### [Work to complete]
After locating the line that contains "L31->M and E36->S" in the data below, set down exactly that line and each one after it through the line that contains "## 10. R22->N, Y28->I, K49->A", and nothing more.

Stored items
+---+

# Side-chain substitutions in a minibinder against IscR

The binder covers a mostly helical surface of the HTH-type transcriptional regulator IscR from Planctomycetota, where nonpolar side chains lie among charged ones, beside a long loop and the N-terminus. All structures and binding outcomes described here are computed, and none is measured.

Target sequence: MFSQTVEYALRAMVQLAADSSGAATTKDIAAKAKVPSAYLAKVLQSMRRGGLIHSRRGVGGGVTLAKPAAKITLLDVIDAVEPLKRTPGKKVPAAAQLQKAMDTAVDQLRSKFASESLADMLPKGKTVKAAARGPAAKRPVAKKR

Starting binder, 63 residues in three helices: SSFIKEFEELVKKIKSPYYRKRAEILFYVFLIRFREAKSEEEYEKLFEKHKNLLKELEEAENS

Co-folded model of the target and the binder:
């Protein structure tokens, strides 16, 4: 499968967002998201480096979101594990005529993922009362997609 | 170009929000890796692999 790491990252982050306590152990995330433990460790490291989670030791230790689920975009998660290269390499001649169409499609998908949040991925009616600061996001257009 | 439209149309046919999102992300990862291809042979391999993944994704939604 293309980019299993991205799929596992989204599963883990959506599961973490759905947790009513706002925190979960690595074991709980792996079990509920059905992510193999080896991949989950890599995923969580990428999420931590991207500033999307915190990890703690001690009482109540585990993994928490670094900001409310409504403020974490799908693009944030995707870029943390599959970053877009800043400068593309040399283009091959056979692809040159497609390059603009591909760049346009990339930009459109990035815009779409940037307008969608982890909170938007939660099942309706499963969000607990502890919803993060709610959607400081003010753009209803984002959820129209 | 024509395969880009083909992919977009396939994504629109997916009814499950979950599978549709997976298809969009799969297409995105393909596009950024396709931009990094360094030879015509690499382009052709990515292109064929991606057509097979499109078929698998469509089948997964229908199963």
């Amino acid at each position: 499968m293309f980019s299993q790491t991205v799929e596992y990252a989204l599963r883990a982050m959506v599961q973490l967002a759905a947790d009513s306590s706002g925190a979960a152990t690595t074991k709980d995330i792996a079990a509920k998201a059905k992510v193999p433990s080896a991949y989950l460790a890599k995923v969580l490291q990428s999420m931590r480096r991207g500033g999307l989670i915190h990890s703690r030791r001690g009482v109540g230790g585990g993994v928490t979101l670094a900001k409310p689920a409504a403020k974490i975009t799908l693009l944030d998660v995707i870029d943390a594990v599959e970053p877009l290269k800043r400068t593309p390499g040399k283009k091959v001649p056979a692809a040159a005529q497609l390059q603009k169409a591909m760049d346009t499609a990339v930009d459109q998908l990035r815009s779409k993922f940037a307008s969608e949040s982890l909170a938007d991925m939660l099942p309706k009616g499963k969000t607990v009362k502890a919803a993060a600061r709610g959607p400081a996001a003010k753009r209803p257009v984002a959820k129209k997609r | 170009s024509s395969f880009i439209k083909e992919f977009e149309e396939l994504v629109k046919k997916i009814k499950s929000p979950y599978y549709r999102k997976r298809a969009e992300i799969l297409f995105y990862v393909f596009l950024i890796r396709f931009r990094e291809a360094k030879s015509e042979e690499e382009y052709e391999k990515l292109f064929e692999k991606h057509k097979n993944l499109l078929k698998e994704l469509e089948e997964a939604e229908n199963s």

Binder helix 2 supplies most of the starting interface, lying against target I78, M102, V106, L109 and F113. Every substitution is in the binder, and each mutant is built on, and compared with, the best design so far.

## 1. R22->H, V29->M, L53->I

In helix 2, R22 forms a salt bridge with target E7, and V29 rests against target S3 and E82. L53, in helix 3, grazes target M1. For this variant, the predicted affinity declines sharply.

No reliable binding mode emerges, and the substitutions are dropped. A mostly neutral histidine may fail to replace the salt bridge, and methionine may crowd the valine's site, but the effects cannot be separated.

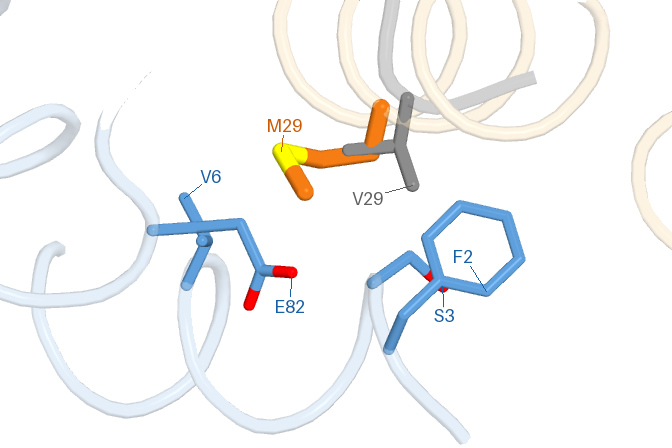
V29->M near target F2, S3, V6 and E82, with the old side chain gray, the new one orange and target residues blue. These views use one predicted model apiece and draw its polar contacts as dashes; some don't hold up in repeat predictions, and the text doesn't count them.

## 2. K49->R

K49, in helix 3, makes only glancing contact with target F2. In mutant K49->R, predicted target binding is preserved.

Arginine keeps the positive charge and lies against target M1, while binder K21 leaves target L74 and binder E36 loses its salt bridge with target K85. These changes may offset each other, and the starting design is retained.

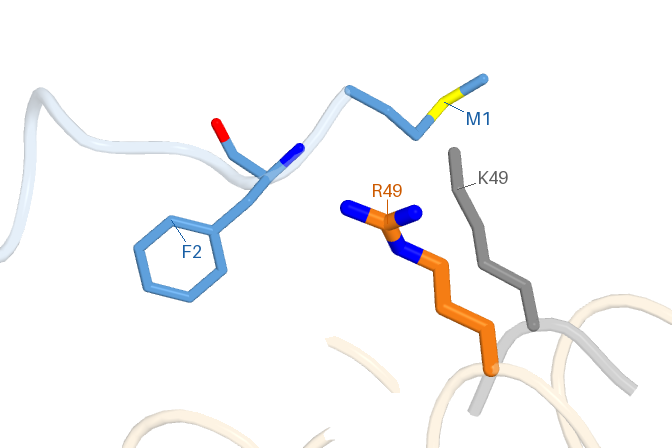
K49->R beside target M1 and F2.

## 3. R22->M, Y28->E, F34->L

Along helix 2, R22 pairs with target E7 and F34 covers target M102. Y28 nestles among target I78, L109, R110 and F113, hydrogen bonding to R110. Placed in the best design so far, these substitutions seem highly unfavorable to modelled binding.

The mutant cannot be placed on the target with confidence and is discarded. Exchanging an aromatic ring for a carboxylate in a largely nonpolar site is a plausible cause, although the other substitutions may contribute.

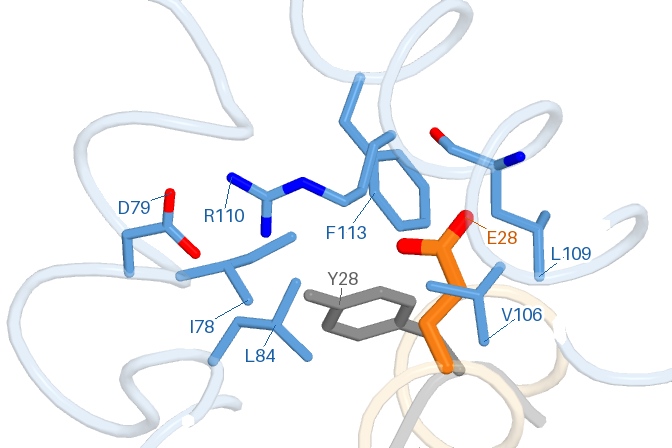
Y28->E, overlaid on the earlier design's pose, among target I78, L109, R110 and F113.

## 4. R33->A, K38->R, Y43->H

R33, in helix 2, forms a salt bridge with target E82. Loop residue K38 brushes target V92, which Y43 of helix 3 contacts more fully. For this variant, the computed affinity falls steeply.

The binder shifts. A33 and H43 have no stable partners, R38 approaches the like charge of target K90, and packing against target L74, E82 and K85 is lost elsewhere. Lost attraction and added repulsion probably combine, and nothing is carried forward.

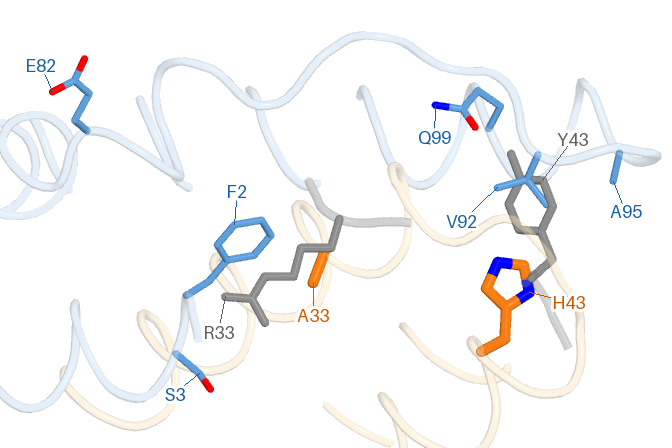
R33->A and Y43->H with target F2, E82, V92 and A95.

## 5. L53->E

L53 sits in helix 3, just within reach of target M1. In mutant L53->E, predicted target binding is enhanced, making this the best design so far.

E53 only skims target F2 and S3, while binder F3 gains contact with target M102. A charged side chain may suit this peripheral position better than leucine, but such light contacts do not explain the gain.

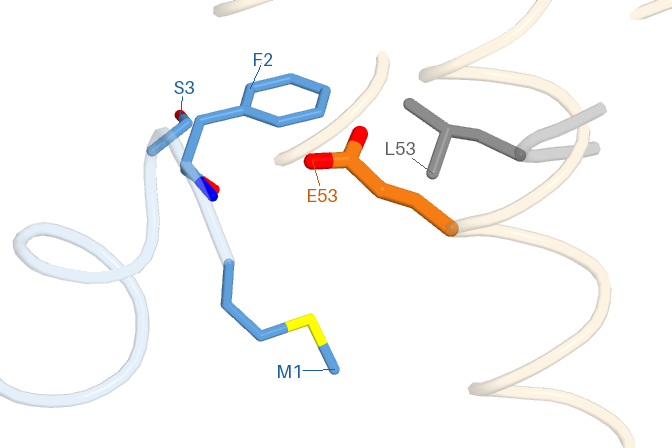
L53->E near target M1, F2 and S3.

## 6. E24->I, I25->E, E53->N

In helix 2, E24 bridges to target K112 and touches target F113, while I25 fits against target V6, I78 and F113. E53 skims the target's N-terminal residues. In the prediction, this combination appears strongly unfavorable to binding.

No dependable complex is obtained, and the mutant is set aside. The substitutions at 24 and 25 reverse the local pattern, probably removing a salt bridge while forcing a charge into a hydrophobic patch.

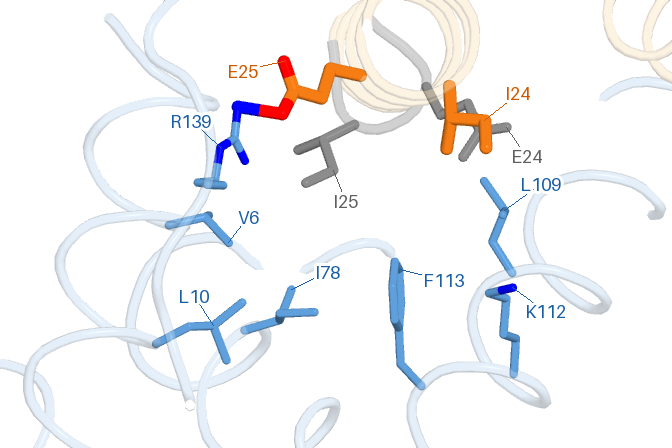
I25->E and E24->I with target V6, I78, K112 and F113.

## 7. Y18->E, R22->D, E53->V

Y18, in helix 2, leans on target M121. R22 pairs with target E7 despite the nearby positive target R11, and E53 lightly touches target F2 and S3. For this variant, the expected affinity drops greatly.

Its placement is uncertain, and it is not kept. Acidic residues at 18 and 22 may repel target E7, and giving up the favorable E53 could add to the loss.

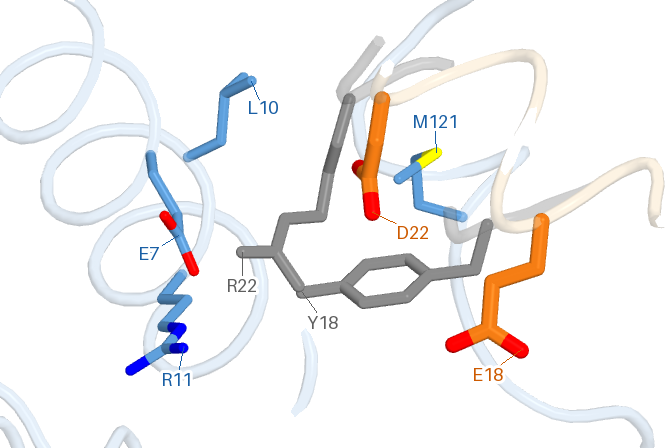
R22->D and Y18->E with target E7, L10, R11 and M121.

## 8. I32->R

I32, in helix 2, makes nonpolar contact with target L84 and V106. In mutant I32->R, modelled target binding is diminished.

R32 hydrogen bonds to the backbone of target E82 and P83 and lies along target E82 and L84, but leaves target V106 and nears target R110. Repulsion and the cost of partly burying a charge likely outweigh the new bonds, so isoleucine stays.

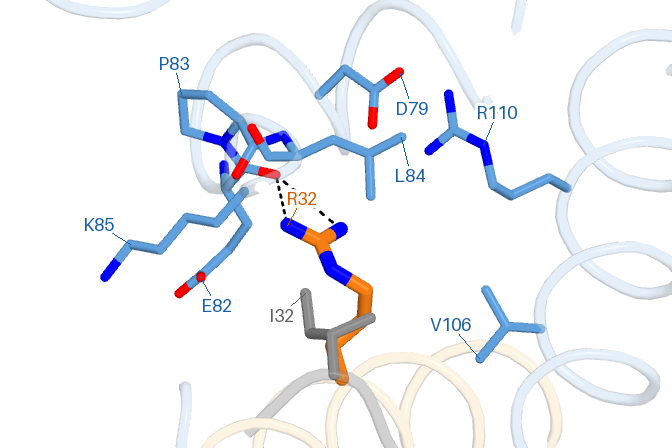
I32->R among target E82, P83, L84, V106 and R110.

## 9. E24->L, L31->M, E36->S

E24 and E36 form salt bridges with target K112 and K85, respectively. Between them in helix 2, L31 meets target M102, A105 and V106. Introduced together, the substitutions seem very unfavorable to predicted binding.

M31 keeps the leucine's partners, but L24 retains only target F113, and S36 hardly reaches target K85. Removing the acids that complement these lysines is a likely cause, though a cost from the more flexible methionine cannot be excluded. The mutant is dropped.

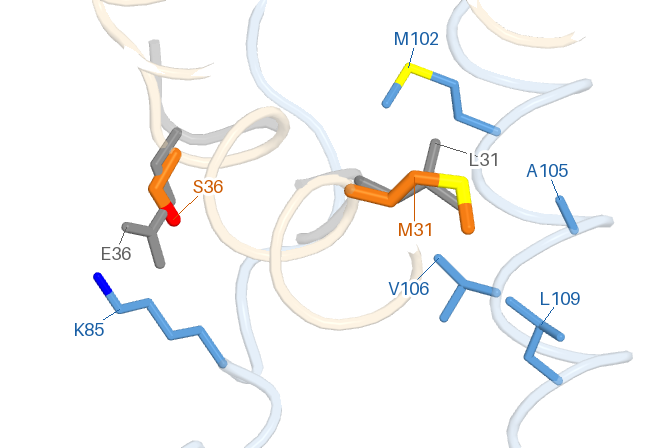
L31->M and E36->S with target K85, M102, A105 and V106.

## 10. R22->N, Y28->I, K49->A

+---+

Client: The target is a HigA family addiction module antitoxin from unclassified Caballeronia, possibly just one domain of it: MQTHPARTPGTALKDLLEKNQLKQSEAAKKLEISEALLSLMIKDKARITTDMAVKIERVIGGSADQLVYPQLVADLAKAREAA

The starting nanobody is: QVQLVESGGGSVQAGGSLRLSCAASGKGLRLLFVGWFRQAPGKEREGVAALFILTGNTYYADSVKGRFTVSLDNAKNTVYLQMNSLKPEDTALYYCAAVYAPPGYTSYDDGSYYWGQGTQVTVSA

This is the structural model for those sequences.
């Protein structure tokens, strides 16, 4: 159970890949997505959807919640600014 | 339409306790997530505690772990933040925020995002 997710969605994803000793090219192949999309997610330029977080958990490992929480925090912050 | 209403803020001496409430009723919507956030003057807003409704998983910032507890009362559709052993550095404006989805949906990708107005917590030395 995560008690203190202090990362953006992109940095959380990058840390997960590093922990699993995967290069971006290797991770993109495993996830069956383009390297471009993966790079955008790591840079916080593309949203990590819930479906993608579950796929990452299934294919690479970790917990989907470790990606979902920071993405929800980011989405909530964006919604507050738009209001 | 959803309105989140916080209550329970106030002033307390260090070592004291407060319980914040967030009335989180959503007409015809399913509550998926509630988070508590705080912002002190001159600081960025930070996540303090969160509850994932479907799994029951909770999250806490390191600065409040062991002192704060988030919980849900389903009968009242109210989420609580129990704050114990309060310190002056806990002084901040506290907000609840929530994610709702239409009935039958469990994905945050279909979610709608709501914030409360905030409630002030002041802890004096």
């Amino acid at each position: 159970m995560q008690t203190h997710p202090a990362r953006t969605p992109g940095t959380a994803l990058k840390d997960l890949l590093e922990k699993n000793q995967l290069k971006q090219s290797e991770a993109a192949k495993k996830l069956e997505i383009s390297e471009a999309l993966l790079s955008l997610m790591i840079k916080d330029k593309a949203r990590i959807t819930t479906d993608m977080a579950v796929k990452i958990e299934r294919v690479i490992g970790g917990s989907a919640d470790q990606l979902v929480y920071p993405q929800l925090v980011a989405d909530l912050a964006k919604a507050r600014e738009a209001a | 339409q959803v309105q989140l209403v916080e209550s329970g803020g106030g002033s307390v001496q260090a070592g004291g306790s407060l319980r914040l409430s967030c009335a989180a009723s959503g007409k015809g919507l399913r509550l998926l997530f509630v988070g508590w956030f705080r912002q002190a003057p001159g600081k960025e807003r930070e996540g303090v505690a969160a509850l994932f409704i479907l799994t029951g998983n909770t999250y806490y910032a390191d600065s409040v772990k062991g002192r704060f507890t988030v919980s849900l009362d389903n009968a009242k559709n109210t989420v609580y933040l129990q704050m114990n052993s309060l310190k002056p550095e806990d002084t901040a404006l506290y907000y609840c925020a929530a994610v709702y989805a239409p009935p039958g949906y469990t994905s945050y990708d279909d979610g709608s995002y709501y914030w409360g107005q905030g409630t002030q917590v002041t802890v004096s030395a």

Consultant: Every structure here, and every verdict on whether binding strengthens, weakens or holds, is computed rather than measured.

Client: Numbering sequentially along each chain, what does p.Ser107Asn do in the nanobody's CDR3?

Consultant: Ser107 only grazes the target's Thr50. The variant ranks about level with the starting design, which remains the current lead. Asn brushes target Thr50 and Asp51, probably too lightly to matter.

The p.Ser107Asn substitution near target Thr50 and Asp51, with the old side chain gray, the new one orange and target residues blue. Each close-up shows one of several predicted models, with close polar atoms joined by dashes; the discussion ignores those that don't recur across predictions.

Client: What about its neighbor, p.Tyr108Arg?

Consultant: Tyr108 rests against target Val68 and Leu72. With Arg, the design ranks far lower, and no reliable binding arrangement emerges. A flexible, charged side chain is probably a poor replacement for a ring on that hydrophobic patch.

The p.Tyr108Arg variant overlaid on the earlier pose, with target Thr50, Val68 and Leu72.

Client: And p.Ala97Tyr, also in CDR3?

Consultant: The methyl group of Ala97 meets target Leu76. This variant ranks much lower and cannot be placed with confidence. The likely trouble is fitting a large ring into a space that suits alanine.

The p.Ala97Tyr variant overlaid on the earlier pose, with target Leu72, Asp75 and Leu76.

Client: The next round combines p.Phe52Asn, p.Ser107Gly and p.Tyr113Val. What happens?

+---+

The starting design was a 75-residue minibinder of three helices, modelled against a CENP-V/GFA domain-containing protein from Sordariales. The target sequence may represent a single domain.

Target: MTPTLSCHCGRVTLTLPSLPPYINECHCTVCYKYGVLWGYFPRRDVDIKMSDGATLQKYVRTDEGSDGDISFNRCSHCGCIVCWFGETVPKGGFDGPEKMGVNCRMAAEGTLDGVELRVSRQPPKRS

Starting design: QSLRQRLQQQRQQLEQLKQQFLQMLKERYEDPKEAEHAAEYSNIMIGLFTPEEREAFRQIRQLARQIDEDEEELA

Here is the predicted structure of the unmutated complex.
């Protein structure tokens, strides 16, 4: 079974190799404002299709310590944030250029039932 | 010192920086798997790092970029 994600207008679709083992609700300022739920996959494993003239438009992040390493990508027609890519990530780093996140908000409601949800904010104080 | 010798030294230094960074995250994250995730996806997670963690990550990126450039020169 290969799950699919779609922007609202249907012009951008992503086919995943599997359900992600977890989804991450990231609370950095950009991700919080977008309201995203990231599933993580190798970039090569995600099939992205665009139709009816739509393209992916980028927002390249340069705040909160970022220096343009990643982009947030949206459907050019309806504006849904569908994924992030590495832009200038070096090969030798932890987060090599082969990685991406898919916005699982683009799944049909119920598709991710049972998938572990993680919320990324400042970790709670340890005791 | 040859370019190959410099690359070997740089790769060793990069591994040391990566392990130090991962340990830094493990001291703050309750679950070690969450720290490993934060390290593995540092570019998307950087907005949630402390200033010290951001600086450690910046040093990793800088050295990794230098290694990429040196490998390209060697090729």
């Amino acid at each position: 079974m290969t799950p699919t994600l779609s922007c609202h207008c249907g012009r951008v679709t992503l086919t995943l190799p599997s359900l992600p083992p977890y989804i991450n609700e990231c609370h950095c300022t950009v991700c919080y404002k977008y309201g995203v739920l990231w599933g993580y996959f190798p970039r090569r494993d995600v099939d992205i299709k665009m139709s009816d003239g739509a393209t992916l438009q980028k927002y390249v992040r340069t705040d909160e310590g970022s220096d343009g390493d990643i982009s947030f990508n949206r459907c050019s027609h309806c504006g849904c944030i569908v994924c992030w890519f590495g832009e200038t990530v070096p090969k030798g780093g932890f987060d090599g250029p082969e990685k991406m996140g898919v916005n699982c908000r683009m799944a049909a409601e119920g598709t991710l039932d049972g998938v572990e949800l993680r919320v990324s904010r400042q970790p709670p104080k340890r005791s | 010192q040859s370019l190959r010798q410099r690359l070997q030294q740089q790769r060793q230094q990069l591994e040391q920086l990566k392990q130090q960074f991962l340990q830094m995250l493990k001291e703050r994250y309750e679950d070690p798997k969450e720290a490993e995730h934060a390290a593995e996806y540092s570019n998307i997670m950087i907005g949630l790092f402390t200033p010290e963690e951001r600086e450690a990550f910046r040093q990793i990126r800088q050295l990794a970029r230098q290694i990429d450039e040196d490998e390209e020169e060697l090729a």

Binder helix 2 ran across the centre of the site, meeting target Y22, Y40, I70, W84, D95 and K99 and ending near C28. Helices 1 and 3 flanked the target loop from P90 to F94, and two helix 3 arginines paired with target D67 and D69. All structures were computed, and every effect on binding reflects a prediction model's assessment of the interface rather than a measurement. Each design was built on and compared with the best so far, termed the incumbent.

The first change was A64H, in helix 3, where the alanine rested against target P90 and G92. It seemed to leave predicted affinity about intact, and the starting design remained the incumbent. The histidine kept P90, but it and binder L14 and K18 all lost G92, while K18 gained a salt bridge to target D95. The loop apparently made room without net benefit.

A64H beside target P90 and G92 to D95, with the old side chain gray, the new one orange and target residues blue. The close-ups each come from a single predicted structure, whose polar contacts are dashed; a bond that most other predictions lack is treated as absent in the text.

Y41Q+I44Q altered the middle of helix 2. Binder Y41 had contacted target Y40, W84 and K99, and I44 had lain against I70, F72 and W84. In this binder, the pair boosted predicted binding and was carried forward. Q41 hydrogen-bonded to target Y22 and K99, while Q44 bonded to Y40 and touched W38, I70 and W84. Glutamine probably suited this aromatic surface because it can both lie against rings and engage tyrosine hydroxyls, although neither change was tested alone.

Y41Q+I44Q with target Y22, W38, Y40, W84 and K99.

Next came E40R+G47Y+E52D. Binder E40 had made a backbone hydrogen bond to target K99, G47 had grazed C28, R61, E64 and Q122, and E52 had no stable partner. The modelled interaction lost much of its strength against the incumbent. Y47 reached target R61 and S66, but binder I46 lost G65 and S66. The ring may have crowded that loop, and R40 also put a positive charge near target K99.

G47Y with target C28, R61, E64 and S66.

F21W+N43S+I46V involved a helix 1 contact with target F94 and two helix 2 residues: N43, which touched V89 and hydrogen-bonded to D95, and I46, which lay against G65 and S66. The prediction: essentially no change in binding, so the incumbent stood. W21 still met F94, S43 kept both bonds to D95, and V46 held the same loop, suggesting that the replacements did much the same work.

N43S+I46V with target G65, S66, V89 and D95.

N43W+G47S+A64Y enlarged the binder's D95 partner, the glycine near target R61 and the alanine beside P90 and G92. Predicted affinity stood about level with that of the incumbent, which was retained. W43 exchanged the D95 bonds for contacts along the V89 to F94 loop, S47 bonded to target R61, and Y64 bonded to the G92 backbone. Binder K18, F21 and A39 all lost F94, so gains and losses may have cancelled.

+---+

### [Your response]
L31->M and E36->S with target K85, M102, A105 and V106.

## 10. R22->N, Y28->I, K49->A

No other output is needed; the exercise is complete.